▸ DATA PROVIDED
____

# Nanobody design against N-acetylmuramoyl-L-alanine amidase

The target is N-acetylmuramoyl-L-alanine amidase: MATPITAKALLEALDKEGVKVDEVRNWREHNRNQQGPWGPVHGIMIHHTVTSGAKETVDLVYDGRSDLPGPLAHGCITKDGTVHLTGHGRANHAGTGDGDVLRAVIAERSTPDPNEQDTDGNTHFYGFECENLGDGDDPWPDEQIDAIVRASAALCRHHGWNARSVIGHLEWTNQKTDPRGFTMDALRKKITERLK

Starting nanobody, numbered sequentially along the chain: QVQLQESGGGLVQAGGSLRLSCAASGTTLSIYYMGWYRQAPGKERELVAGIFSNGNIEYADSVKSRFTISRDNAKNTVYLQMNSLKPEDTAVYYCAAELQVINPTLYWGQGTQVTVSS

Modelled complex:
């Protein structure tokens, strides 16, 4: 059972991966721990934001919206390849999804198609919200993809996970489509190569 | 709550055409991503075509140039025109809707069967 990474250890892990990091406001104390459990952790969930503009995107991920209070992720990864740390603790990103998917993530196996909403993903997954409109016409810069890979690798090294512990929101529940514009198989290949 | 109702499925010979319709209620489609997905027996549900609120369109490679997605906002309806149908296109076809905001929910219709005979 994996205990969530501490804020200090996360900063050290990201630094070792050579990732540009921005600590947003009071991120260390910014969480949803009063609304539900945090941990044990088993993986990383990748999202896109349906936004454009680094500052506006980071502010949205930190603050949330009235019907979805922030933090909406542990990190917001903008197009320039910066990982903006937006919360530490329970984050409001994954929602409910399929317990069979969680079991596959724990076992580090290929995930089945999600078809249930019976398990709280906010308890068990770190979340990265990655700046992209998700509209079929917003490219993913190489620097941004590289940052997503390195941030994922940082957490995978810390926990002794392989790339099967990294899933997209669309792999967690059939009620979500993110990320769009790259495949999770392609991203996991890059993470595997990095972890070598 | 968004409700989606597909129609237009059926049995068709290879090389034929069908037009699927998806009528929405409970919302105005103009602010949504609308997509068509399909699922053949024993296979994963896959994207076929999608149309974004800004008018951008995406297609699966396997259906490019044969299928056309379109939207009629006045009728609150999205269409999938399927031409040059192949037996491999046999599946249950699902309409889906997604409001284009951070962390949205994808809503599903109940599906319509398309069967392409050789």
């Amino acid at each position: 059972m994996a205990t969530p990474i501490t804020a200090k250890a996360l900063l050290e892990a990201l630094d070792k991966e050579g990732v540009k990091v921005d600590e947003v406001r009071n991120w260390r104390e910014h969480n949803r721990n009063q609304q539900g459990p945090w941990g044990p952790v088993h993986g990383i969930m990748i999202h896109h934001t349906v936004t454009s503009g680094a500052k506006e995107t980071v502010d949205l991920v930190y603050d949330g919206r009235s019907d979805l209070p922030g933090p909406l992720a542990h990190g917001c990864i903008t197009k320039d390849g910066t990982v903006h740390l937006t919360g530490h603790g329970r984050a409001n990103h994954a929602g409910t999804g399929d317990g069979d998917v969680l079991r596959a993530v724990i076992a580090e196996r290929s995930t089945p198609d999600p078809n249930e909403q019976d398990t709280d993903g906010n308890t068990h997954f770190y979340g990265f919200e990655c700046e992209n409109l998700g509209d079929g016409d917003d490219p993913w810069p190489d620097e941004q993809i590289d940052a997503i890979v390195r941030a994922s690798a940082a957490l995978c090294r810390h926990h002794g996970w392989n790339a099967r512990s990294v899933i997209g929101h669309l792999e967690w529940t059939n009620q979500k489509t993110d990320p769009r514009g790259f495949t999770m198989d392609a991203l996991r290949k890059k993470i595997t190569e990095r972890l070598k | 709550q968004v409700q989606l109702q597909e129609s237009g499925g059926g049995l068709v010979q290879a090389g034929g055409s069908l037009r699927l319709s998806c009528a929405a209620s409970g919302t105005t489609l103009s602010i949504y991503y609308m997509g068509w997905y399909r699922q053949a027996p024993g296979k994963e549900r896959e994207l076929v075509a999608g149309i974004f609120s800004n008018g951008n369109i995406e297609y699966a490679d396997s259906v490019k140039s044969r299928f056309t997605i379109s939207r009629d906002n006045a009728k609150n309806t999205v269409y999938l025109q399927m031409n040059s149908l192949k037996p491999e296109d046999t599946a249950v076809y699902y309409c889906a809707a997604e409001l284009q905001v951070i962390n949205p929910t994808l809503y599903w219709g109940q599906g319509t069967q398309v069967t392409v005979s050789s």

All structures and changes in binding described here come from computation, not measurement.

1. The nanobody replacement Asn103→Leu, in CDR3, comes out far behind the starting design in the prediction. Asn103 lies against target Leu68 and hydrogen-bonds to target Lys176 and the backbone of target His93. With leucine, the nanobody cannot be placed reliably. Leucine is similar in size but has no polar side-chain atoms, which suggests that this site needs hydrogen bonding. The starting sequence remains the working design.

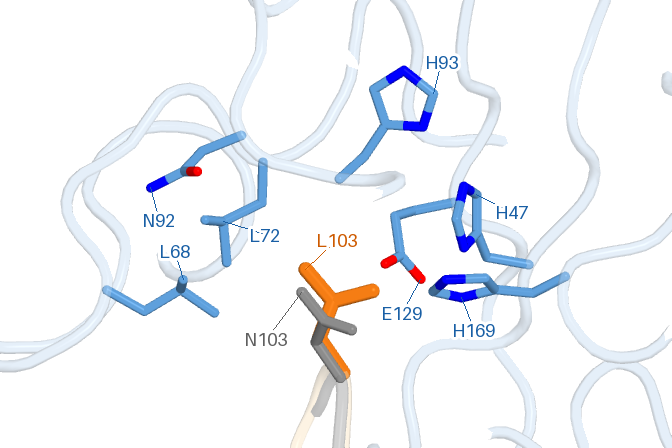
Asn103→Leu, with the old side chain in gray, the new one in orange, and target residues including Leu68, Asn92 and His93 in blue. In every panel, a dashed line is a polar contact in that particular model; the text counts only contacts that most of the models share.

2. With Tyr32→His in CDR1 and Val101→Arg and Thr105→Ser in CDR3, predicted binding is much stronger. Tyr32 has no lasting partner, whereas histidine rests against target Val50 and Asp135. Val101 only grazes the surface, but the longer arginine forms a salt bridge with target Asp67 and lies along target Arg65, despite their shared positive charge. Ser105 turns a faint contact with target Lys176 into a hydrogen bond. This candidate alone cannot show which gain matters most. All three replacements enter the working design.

____

▸ WHAT TO PRODUCE
Return each line above exactly; any pictures are to be skipped.

▸ ANSWER BELOW
# Nanobody design against N-acetylmuramoyl-L-alanine amidase

The target is N-acetylmuramoyl-L-alanine amidase: MATPITAKALLEALDKEGVKVDEVRNWREHNRNQQGPWGPVHGIMIHHTVTSGAKETVDLVYDGRSDLPGPLAHGCITKDGTVHLTGHGRANHAGTGDGDVLRAVIAERSTPDPNEQDTDGNTHFYGFECENLGDGDDPWPDEQIDAIVRASAALCRHHGWNARSVIGHLEWTNQKTDPRGFTMDALRKKITERLK

Starting nanobody, numbered sequentially along the chain: QVQLQESGGGLVQAGGSLRLSCAASGTTLSIYYMGWYRQAPGKERELVAGIFSNGNIEYADSVKSRFTISRDNAKNTVYLQMNSLKPEDTAVYYCAAELQVINPTLYWGQGTQVTVSS

Modelled complex:
């Protein structure tokens, strides 16, 4: 059972991966721990934001919206390849999804198609919200993809996970489509190569 | 709550055409991503075509140039025109809707069967 990474250890892990990091406001104390459990952790969930503009995107991920209070992720990864740390603790990103998917993530196996909403993903997954409109016409810069890979690798090294512990929101529940514009198989290949 | 109702499925010979319709209620489609997905027996549900609120369109490679997605906002309806149908296109076809905001929910219709005979 994996205990969530501490804020200090996360900063050290990201630094070792050579990732540009921005600590947003009071991120260390910014969480949803009063609304539900945090941990044990088993993986990383990748999202896109349906936004454009680094500052506006980071502010949205930190603050949330009235019907979805922030933090909406542990990190917001903008197009320039910066990982903006937006919360530490329970984050409001994954929602409910399929317990069979969680079991596959724990076992580090290929995930089945999600078809249930019976398990709280906010308890068990770190979340990265990655700046992209998700509209079929917003490219993913190489620097941004590289940052997503390195941030994922940082957490995978810390926990002794392989790339099967990294899933997209669309792999967690059939009620979500993110990320769009790259495949999770392609991203996991890059993470595997990095972890070598 | 968004409700989606597909129609237009059926049995068709290879090389034929069908037009699927998806009528929405409970919302105005103009602010949504609308997509068509399909699922053949024993296979994963896959994207076929999608149309974004800004008018951008995406297609699966396997259906490019044969299928056309379109939207009629006045009728609150999205269409999938399927031409040059192949037996491999046999599946249950699902309409889906997604409001284009951070962390949205994808809503599903109940599906319509398309069967392409050789």
């Amino acid at each position: 059972m994996a205990t969530p990474i501490t804020a200090k250890a996360l900063l050290e892990a990201l630094d070792k991966e050579g990732v540009k990091v921005d600590e947003v406001r009071n991120w260390r104390e910014h969480n949803r721990n009063q609304q539900g459990p945090w941990g044990p952790v088993h993986g990383i969930m990748i999202h896109h934001t349906v936004t454009s503009g680094a500052k506006e995107t980071v502010d949205l991920v930190y603050d949330g919206r009235s019907d979805l209070p922030g933090p909406l992720a542990h990190g917001c990864i903008t197009k320039d390849g910066t990982v903006h740390l937006t919360g530490h603790g329970r984050a409001n990103h994954a929602g409910t999804g399929d317990g069979d998917v969680l079991r596959a993530v724990i076992a580090e196996r290929s995930t089945p198609d999600p078809n249930e909403q019976d398990t709280d993903g906010n308890t068990h997954f770190y979340g990265f919200e990655c700046e992209n409109l998700g509209d079929g016409d917003d490219p993913w810069p190489d620097e941004q993809i590289d940052a997503i890979v390195r941030a994922s690798a940082a957490l995978c090294r810390h926990h002794g996970w392989n790339a099967r512990s990294v899933i997209g929101h669309l792999e967690w529940t059939n009620q979500k489509t993110d990320p769009r514009g790259f495949t999770m198989d392609a991203l996991r290949k890059k993470i595997t190569e990095r972890l070598k | 709550q968004v409700q989606l109702q597909e129609s237009g499925g059926g049995l068709v010979q290879a090389g034929g055409s069908l037009r699927l319709s998806c009528a929405a209620s409970g919302t105005t489609l103009s602010i949504y991503y609308m997509g068509w997905y399909r699922q053949a027996p024993g296979k994963e549900r896959e994207l076929v075509a999608g149309i974004f609120s800004n008018g951008n369109i995406e297609y699966a490679d396997s259906v490019k140039s044969r299928f056309t997605i379109s939207r009629d906002n006045a009728k609150n309806t999205v269409y999938l025109q399927m031409n040059s149908l192949k037996p491999e296109d046999t599946a249950v076809y699902y309409c889906a809707a997604e409001l284009q905001v951070i962390n949205p929910t994808l809503y599903w219709g109940q599906g319509t069967q398309v069967t392409v005979s050789s």

All structures and changes in binding described here come from computation, not measurement.

1. The nanobody replacement Asn103→Leu, in CDR3, comes out far behind the starting design in the prediction. Asn103 lies against target Leu68 and hydrogen-bonds to target Lys176 and the backbone of target His93. With leucine, the nanobody cannot be placed reliably. Leucine is similar in size but has no polar side-chain atoms, which suggests that this site needs hydrogen bonding. The starting sequence remains the working design.

Asn103→Leu, with the old side chain in gray, the new one in orange, and target residues including Leu68, Asn92 and His93 in blue. In every panel, a dashed line is a polar contact in that particular model; the text counts only contacts that most of the models share.

2. With Tyr32→His in CDR1 and Val101→Arg and Thr105→Ser in CDR3, predicted binding is much stronger. Tyr32 has no lasting partner, whereas histidine rests against target Val50 and Asp135. Val101 only grazes the surface, but the longer arginine forms a salt bridge with target Asp67 and lies along target Arg65, despite their shared positive charge. Ser105 turns a faint contact with target Lys176 into a hydrogen bond. This candidate alone cannot show which gain matters most. All three replacements enter the working design.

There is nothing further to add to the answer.